Task objective :: The reply to the records below should contain exactly the lines from the line with "Starting binder, 67" through the line with "Predicted starting complex, target", and nothing besides.

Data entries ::
Content starts

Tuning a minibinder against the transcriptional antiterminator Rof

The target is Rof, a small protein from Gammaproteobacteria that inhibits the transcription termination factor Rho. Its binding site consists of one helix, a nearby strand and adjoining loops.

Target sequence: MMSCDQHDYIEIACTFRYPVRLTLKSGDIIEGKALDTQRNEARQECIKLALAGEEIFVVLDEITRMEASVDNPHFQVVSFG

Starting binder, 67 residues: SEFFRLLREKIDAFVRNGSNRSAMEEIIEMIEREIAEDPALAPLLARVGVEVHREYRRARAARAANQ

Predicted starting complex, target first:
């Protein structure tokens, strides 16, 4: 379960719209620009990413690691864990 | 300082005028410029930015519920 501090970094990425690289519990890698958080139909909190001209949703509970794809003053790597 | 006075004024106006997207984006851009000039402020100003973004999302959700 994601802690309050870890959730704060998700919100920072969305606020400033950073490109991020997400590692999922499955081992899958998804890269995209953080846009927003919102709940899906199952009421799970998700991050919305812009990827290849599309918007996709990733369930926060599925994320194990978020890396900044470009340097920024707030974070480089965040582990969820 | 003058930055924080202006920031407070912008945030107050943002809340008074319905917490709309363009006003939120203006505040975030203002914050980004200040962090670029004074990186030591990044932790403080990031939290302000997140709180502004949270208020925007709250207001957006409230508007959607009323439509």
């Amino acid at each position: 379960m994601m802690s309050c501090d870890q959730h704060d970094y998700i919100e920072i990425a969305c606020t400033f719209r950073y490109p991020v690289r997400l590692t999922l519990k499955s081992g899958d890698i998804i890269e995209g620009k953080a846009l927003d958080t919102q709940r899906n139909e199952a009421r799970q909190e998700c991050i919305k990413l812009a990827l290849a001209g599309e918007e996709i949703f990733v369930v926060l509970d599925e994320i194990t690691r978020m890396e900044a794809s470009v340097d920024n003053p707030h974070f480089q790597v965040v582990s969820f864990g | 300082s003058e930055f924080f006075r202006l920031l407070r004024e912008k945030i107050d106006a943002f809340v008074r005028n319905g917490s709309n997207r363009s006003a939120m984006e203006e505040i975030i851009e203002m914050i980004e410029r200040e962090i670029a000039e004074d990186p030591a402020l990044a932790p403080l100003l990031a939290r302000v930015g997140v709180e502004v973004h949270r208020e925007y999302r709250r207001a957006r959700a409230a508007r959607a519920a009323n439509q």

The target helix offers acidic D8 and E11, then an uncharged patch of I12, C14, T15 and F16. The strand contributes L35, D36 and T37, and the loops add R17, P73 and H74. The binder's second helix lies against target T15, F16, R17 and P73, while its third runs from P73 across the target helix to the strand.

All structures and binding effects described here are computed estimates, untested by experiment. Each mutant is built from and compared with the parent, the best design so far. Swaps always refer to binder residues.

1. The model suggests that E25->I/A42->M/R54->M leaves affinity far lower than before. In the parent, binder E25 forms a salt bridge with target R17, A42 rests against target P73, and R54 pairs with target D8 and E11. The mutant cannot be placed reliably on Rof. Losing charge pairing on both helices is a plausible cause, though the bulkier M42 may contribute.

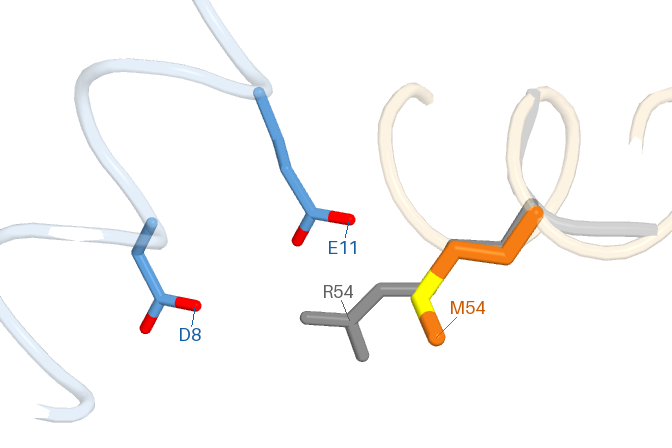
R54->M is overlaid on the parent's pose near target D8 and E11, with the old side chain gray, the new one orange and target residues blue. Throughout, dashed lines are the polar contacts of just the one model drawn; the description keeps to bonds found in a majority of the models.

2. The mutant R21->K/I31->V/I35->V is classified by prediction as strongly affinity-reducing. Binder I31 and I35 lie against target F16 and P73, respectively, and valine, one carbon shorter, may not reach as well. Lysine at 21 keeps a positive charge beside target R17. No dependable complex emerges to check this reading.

Content ends

Your response ::
Starting binder, 67 residues: SEFFRLLREKIDAFVRNGSNRSAMEEIIEMIEREIAEDPALAPLLARVGVEVHREYRRARAARAANQ

Predicted starting complex, target first:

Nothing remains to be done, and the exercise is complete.